Eine Weile laufen wir schweigend weiter.
»Und, wer ist sie?«, hakt Hanna schließlich nach, als wir einen Weg einschlagen, der uns aus dem Dorf raus in eine kleine Allee führt, und von dort in ein angrenzendes Waldstück.
Ich weiche einem kleinen Schlagloch aus. »Sie arbeitet in einer Pizzeria, in der ich ein paar Mal essen war. Wir haben uns ganz gut verstanden. Einen Abend habe ich mich ein wenig betrunken -«
»Wegen Helena?« Auch wenn es als Frage getarnt ist, es ist eine Feststellung, die ich mit einem knappen Nicken quittiere. Kati grunzt leise. Ich muss dringend etwas dagegen tun, dass meine Familie Helena nicht leiden kann. Ich meinte meine Worte durchaus ernst: Sie ist eine Freundin. Ich kann von Glück reden, dass sie sich nicht total von mir distanziert hat, als ich versucht habe, sie von uns zu überzeugen. Auf keinen Fall kann ich zulassen, dass sie in so einem schlechten Licht dasteht, nur weil sie meine tiefergehenden Gefühle nicht erwidert hat.
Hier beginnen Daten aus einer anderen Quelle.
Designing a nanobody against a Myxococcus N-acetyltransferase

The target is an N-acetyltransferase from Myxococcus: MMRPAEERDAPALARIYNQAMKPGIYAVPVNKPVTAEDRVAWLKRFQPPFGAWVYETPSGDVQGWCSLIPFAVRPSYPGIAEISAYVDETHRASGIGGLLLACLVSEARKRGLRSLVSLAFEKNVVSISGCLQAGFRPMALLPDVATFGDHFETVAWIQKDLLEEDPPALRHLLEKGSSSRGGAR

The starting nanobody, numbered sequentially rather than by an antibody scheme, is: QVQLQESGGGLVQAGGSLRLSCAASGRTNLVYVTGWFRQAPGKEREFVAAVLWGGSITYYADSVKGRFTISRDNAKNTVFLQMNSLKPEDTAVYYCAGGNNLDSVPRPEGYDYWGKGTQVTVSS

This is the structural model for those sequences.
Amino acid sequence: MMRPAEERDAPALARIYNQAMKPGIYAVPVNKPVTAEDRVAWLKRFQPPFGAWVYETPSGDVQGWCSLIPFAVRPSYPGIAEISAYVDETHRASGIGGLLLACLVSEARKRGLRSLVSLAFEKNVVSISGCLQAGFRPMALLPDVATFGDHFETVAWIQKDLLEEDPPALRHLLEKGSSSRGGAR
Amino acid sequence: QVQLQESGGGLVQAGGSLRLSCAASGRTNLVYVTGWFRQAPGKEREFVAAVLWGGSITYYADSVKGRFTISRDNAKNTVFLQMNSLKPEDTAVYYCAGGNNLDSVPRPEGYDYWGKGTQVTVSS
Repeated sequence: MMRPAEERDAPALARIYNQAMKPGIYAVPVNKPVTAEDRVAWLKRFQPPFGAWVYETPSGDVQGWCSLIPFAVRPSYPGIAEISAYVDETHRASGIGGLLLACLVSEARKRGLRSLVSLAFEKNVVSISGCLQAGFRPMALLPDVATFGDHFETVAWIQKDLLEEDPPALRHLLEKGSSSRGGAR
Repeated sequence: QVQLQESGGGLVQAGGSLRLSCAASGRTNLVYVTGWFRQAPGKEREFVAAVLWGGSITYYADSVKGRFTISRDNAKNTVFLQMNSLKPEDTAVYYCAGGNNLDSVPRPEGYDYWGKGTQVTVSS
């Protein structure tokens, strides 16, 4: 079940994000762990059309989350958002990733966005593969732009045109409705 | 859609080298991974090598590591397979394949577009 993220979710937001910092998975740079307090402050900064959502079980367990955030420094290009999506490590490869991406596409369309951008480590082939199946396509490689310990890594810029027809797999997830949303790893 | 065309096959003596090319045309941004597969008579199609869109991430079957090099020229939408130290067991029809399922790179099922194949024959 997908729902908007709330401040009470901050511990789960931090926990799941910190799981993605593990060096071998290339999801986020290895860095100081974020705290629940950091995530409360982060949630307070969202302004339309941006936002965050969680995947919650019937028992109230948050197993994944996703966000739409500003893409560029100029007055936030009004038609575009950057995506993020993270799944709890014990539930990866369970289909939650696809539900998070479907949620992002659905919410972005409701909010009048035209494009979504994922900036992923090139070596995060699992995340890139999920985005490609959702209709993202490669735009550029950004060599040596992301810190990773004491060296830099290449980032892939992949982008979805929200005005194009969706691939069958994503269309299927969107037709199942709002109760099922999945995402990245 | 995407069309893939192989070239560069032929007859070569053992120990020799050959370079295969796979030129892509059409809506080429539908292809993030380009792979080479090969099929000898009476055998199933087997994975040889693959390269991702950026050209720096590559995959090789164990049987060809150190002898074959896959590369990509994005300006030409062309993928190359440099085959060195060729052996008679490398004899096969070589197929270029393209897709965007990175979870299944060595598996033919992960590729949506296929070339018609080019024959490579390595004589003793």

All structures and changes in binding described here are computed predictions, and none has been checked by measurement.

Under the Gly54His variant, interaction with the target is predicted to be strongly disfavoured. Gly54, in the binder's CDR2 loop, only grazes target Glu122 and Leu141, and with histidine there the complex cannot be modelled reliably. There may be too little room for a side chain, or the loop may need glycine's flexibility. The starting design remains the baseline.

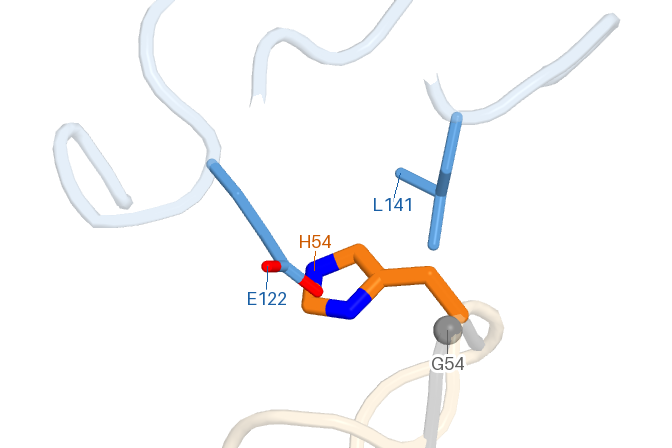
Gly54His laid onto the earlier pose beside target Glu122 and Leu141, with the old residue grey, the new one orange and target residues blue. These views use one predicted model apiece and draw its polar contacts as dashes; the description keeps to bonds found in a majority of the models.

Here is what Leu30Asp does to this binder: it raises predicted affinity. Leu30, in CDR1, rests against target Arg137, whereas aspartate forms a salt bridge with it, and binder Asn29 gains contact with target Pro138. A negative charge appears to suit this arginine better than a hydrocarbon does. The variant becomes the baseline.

»Hör zu, Kati. Ich verstehe, dass du Helena nicht sonderlich gut leiden kannst. Aber sie gehört zu meinen Freunden. Ich würde es sehr begrüßen, wenn du nicht - aua !« Grummelnd reibe ich mir meine Seite, die erneut von ihrem spitzen Ellenbogen attackiert wurde.
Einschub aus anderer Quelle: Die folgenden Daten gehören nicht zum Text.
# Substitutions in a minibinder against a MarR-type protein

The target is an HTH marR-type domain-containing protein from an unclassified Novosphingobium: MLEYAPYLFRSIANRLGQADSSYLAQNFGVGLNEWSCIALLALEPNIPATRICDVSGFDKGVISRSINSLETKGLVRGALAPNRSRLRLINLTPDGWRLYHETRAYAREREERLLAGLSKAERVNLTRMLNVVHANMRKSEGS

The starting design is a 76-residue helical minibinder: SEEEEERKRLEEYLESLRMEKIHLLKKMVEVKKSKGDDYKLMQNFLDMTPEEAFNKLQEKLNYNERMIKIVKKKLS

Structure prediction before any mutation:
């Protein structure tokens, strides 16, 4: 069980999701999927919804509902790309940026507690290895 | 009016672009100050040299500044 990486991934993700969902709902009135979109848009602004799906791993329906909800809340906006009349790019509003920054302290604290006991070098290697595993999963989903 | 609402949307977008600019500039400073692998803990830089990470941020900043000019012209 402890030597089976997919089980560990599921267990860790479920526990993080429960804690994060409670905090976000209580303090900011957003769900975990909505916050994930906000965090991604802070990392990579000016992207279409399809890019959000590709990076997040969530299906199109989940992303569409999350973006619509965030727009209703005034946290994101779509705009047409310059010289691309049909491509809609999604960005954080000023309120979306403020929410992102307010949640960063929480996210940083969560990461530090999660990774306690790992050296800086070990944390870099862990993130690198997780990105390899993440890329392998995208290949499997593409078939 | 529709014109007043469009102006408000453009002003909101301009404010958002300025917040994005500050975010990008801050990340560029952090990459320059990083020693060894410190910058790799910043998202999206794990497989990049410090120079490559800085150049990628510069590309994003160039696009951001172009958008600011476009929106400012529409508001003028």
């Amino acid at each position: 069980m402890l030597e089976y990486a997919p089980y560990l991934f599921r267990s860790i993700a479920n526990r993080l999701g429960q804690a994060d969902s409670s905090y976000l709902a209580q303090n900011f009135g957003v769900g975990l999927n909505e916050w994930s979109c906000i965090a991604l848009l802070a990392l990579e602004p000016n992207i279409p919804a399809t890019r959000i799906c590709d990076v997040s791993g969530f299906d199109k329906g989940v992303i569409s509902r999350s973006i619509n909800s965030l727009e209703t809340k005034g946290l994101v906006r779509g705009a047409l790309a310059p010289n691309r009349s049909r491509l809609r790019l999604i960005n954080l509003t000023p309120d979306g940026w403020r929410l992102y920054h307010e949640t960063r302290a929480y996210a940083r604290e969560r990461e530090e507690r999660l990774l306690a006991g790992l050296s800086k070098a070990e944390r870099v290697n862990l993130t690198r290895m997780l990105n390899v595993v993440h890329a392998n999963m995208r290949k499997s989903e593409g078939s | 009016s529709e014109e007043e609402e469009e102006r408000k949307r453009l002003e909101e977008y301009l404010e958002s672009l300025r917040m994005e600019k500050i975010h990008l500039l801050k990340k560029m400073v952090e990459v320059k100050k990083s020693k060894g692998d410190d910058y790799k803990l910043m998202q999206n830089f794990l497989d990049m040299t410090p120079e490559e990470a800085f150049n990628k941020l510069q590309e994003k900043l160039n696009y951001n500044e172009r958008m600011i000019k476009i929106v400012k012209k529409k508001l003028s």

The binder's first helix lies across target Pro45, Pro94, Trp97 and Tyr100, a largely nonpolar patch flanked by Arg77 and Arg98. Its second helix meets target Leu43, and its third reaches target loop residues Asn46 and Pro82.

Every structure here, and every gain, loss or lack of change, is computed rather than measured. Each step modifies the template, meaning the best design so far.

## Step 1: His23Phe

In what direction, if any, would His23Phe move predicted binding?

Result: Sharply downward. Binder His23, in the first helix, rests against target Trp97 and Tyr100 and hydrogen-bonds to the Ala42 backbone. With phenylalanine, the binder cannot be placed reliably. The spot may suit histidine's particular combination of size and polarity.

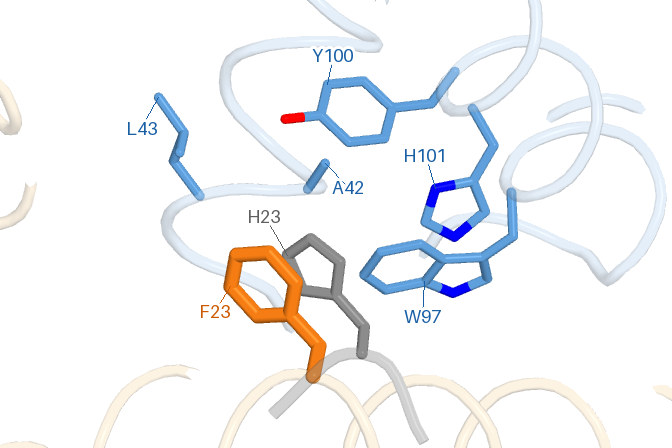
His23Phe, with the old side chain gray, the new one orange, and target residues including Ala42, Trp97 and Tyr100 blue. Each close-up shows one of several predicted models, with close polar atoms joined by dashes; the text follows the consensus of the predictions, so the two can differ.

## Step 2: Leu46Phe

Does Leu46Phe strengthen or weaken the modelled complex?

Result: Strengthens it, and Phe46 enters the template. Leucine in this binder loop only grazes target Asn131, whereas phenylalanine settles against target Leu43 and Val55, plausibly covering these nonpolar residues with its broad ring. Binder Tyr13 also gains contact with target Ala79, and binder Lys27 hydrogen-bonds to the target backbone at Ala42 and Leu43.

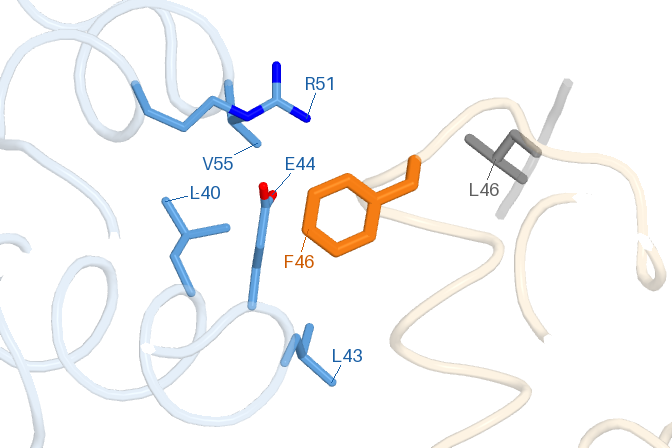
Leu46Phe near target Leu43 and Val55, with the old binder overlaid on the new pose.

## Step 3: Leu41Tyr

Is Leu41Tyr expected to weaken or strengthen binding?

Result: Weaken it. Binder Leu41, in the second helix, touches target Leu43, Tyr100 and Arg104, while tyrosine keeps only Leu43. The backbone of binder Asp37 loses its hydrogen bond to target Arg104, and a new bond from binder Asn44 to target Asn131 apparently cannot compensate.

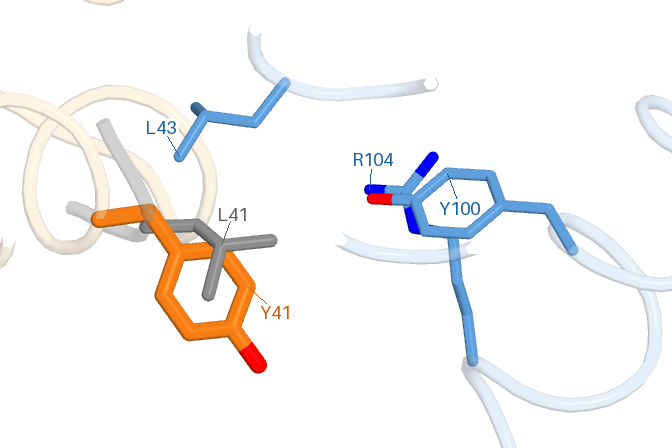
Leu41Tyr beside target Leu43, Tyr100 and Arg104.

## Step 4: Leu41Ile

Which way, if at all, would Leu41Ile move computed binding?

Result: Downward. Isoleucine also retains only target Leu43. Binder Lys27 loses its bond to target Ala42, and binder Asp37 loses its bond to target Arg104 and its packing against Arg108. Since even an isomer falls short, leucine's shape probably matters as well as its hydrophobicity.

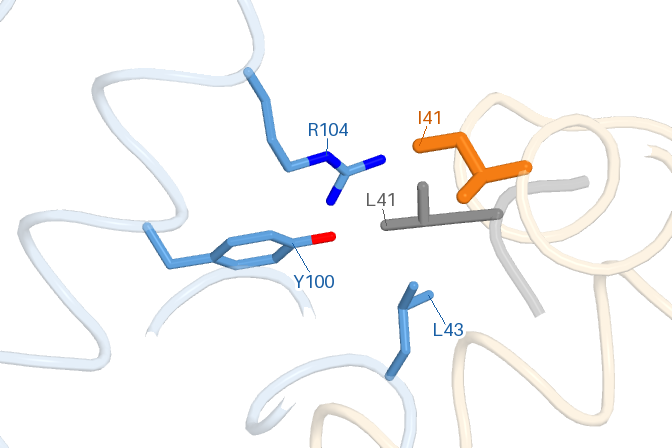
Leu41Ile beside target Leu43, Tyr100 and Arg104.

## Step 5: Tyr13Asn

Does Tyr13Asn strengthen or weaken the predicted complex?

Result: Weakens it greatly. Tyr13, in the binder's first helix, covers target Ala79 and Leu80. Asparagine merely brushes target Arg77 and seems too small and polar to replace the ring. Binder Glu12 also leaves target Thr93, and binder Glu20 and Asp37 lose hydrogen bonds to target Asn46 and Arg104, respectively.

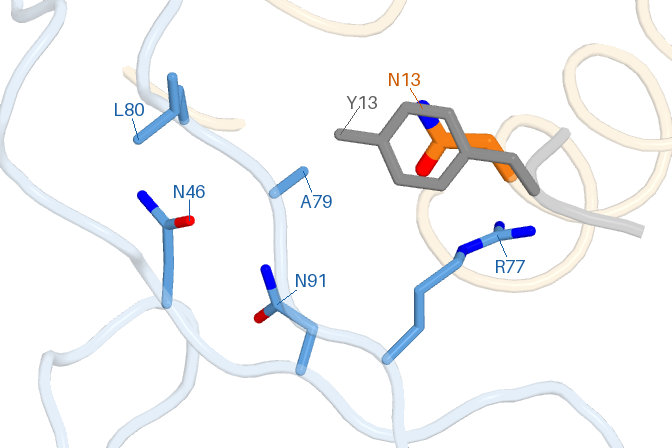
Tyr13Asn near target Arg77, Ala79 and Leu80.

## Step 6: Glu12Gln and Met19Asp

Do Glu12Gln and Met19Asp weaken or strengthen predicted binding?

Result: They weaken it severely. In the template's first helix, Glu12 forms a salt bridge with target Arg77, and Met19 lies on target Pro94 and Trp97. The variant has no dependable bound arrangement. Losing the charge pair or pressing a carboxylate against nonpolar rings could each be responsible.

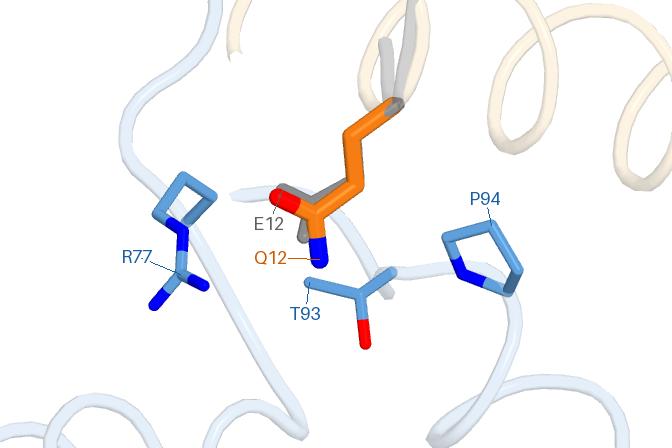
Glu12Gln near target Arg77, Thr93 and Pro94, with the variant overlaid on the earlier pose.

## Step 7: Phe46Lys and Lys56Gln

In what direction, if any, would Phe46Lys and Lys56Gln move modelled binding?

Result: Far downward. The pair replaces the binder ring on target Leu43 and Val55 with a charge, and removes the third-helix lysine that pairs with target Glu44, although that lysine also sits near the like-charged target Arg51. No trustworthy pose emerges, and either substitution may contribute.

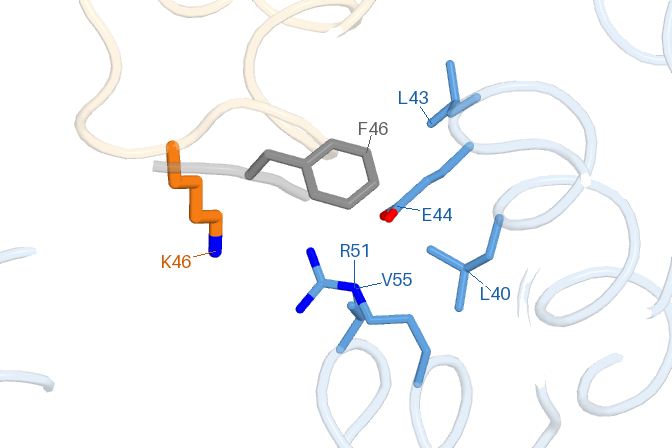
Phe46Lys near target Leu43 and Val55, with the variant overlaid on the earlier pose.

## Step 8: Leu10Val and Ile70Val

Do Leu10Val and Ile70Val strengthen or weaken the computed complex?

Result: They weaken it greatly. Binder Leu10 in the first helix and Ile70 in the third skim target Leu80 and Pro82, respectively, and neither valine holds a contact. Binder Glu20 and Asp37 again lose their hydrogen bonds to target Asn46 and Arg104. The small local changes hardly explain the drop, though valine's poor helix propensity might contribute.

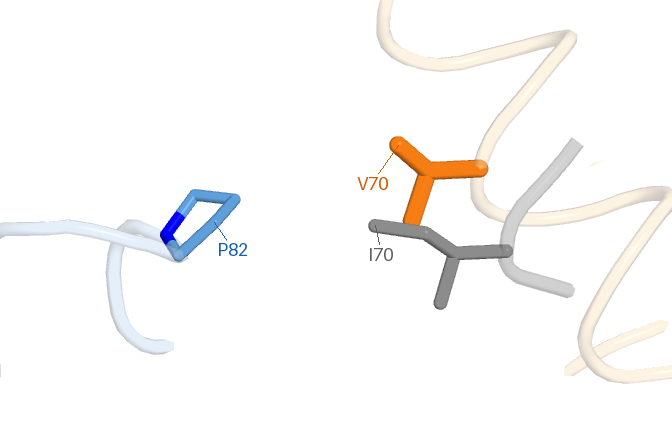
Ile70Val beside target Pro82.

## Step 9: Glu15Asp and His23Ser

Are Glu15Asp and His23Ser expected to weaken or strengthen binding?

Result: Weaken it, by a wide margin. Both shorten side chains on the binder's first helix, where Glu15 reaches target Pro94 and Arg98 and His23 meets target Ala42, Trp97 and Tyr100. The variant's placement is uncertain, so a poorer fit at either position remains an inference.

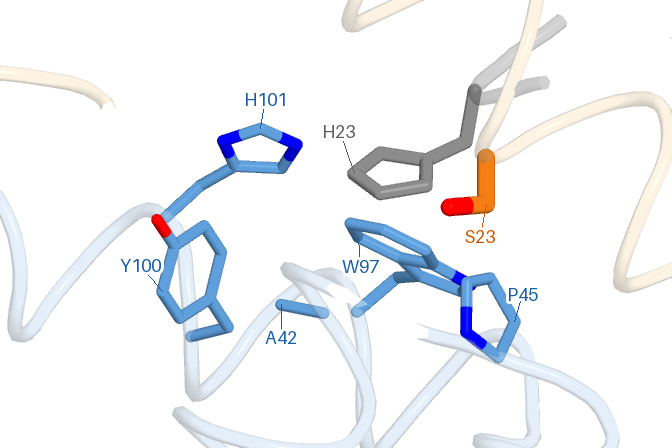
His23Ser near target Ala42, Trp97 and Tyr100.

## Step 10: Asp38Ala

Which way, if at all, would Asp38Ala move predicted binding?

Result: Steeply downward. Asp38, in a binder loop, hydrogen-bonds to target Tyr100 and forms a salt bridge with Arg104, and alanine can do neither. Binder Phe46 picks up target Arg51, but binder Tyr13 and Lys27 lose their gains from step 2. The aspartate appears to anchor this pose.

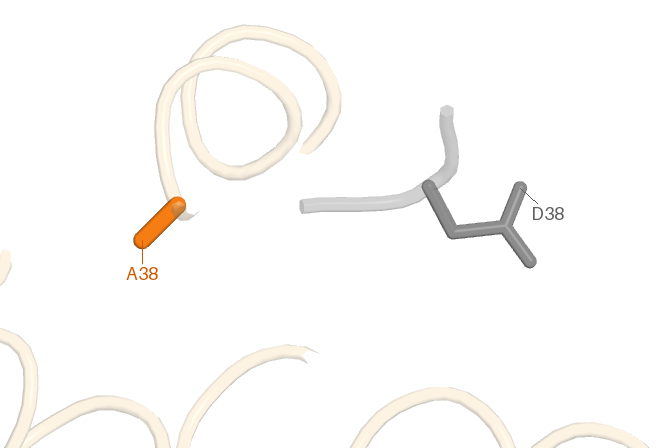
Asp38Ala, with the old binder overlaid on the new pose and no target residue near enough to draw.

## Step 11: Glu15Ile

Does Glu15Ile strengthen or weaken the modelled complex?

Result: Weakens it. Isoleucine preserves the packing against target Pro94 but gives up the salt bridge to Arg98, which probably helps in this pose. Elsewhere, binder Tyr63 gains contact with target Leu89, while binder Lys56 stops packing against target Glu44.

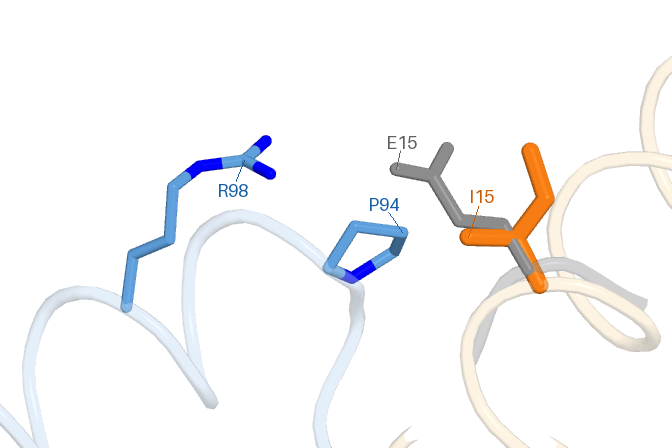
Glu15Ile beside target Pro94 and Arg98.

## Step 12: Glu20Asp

»Lenk nicht ab. Eigentlich geht es nicht um Helena, sondern um die Kellnerin. Du hast dich betrunken – und weiter?«
Ich seufze tief auf. »Sie hat mich mitgenommen, als ihre Schicht zu Ende war. Ich konnte mich auf ihrer Couch ausnüchtern. Und danach sind wir, nun ja, irgendwie Freunde geworden.«
»Freunde.« Hanna klingt, als würde sie dieses Wort erst ausprobieren müssen. »Freunde wie Jo und Daniel, oder wie Helena, oder ...?«
Zeit für Wahrheit. »Ich weiß es nicht.« Mein Blick huscht erst zu ihr, dann zu Kati. »Eigentlich dachte ich, wir wären nur Freunde im normalen Sinn. Aber manchmal fühlt es sich an, als würde sich daraus mehr entwickeln.« Ich weiß genau, wie diese Worte klingen, verdammt.
Ich weiß es.
Und ich fühle mich wie der letzte Idiot, auch ohne meine Schwestern, die mitfühlend brummen.
»Denkst du ...«, beginnt Kati langsam, »... es könnte dich wieder in Schwierigkeiten bringen?«
Ich schweige, aber auch das ist Antwort genug. Wir laufen eine Weile weiter. Der Weg wird unebener, die anderen langsamer. Unsere Wandertruppe wird von meinen Großeltern angeführt, und so fit sie im Kopf auch sind, solche Wege werden zu kleinen Herausforderungen. Ich sehe, wie mein Opa sich verstärkt auf seinen Spazierstock lehnt, und frage mich, wieso wir nicht einfach umkehren. Immerhin warten Schokoladenkuchen und Rote Grütze mit Vanillepudding auf uns.
»Solange sie dir guttut, sage ich nichts«, murmelt Kati schließlich. »Aber, Brüderchen, du hast jetzt lange genug wegen Helena gelitten. Pass bitte auf, dass du dein Herz nicht direkt an die Nächste verlierst, die es nicht verdient.«
»Ja, sicher«, antworte ich mechanisch, weil ich nicht schon wieder schweigen kann. Mein Herz pocht schwer in meiner Brust. Verdammt, ich weiß nicht, ob ihre Warnung nicht bereits zu spät kommt. Ich hoffe es nicht. Ich hoffe einfach ...
Keine Ahnung. Ich weiß nicht, was ich denken soll.
Und trotzdem fühle ich mich immer noch deutlich besser als zuvor.